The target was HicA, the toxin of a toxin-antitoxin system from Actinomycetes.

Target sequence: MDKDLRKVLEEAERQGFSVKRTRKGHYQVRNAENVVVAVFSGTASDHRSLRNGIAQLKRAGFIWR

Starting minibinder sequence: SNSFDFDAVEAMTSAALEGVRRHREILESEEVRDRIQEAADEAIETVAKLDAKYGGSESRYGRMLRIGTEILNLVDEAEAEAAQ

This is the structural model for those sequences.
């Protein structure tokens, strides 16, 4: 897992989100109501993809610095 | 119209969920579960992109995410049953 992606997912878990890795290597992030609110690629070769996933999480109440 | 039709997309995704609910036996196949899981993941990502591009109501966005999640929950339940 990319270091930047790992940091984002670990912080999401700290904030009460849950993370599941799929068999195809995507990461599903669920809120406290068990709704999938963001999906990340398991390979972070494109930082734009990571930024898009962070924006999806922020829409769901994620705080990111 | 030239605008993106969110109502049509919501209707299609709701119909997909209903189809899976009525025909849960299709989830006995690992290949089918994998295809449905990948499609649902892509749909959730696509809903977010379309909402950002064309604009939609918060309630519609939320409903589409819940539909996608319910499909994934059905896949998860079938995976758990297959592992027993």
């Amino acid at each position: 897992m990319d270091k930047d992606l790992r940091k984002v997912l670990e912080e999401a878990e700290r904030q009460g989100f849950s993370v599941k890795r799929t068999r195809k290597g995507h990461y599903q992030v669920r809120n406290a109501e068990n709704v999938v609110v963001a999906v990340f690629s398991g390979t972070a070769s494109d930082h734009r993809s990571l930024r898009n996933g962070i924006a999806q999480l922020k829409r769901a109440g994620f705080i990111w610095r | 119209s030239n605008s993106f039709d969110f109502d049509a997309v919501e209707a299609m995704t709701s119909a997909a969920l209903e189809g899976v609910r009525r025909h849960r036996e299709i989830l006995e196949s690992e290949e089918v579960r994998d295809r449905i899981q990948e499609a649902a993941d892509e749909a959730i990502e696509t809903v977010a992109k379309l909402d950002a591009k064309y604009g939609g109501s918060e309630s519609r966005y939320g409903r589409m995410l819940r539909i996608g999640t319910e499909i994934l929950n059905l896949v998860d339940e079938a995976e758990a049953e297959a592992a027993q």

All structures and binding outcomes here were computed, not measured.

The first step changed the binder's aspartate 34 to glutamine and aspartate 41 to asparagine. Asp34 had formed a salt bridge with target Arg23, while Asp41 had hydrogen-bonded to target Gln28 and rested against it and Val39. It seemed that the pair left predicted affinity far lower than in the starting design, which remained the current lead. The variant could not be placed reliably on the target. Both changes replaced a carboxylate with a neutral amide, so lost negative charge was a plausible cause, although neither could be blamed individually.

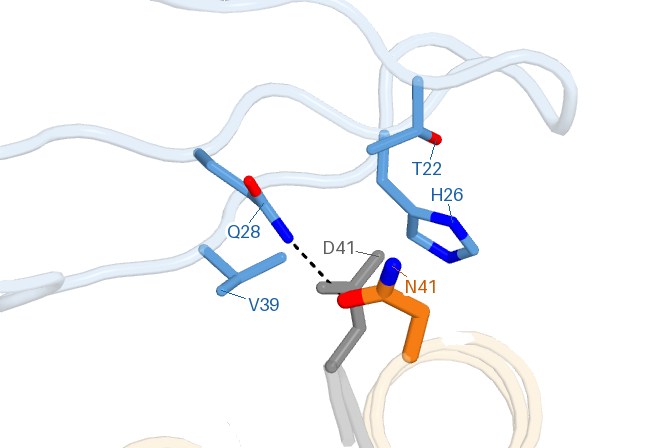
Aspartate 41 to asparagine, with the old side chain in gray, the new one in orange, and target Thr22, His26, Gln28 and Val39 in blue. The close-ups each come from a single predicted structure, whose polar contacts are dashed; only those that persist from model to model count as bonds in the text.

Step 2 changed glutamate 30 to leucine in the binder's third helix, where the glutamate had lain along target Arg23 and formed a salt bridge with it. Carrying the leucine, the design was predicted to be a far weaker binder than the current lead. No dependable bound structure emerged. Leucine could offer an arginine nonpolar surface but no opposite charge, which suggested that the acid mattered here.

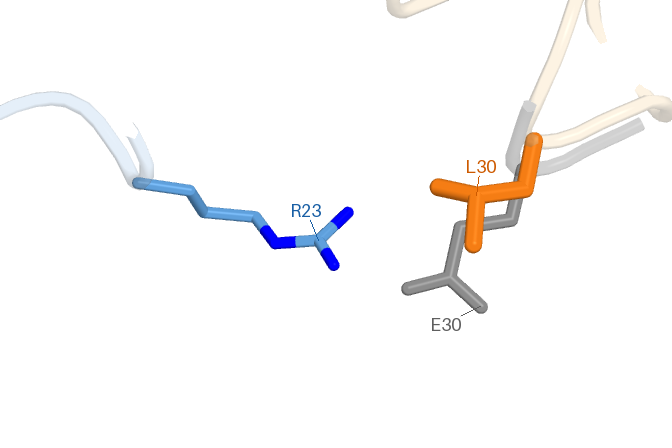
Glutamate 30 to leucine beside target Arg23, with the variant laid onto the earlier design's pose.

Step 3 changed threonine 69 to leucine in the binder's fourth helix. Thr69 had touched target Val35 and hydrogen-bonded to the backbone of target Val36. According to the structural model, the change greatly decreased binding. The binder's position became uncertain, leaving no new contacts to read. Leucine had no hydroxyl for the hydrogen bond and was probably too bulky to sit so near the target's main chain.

==

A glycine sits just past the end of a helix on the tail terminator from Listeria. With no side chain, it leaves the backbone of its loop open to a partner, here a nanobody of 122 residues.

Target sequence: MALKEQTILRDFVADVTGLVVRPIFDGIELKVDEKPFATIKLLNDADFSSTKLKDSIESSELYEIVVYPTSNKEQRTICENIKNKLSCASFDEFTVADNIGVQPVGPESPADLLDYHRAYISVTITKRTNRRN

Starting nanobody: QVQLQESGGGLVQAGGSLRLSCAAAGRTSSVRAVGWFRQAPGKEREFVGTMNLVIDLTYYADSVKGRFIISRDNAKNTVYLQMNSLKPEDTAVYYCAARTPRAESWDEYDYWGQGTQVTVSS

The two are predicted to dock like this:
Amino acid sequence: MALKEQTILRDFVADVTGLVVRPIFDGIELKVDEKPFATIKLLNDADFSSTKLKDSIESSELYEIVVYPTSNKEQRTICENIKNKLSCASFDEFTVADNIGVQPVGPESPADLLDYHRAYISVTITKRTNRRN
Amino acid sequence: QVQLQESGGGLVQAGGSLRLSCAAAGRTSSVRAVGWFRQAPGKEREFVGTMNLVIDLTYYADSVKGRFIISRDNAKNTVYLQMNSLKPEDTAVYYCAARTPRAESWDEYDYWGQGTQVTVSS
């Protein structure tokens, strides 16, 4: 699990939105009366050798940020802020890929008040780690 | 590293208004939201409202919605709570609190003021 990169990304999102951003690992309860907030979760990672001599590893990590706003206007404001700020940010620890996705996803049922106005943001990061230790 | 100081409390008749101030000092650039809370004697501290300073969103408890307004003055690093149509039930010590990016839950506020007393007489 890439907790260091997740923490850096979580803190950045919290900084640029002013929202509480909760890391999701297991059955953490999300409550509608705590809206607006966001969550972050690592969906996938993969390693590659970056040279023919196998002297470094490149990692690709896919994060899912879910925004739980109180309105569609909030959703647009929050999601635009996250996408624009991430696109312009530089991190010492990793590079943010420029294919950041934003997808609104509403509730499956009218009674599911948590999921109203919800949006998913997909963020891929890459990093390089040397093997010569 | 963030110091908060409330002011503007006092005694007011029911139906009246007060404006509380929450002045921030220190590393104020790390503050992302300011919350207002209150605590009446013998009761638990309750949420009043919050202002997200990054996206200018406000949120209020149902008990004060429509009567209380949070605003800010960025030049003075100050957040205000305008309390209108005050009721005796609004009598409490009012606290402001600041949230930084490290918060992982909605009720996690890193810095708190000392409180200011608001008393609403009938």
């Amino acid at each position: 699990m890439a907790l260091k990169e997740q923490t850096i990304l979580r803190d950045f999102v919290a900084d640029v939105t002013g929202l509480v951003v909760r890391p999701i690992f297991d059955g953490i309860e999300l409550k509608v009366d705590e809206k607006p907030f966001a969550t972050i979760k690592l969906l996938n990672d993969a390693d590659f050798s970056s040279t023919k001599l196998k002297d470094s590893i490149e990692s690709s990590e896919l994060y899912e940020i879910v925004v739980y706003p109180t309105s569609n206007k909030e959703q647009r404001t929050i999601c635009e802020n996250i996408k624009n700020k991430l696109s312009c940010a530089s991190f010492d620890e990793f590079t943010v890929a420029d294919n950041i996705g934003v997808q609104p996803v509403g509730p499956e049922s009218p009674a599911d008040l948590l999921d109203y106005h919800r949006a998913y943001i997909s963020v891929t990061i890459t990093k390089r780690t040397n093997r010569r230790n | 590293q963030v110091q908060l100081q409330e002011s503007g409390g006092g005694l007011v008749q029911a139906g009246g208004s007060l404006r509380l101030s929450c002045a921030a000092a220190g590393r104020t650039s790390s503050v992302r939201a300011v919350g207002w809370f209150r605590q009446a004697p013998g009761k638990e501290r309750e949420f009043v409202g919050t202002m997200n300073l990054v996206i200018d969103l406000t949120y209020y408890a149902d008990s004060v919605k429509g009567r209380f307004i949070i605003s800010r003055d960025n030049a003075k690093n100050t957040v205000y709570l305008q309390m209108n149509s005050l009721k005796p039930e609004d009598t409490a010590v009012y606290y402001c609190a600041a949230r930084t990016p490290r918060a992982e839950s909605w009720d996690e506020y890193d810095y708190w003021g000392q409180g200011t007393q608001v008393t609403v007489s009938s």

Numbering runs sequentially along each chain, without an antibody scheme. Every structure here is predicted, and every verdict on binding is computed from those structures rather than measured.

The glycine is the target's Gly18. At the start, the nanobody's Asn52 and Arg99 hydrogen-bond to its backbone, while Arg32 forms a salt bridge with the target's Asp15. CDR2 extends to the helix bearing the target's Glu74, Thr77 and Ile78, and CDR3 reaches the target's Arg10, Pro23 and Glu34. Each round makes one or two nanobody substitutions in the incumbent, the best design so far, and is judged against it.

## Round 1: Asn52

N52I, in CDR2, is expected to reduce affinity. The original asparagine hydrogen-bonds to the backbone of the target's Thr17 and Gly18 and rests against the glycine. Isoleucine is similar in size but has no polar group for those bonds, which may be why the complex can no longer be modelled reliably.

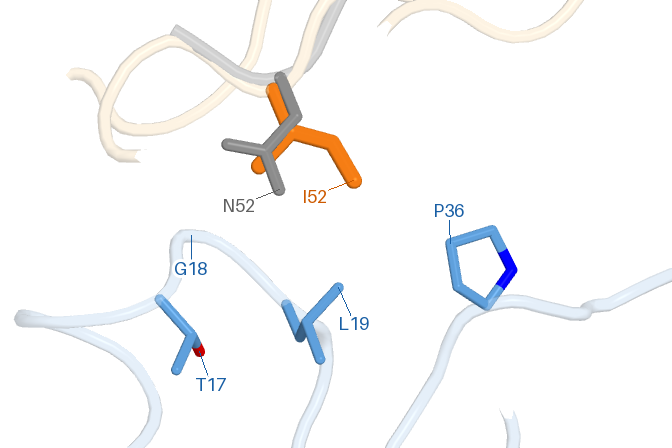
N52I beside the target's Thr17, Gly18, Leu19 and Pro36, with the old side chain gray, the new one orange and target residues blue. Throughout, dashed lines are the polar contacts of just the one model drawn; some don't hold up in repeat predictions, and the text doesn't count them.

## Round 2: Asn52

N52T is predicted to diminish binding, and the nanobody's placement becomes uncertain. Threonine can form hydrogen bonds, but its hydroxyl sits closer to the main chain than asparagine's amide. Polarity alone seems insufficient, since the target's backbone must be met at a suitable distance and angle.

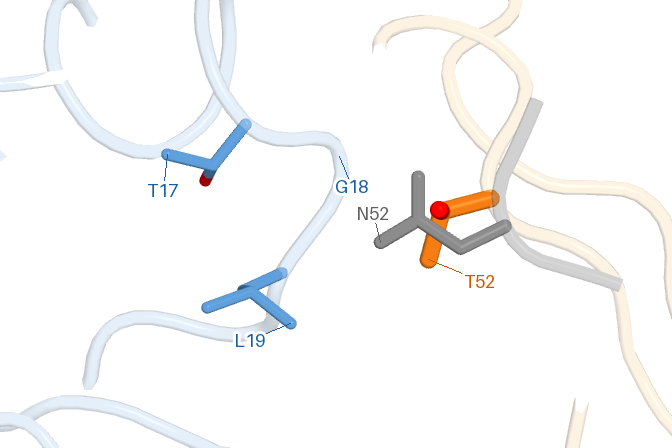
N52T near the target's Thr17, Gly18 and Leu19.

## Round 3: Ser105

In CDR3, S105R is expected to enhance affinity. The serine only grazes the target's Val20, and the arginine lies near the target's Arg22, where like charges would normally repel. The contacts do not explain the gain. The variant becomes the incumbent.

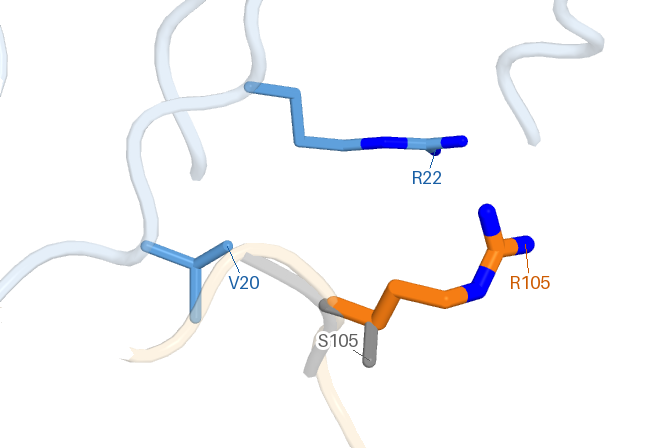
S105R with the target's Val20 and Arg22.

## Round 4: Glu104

Work task
From the listing above, repeat exactly the lines starting at the line that includes "S105R with the target's Val20 and Arg22." and ending at the line that includes "## Round 4: Glu104", with nothing outside that span.

Task solution
S105R with the target's Val20 and Arg22.

## Round 4: Glu104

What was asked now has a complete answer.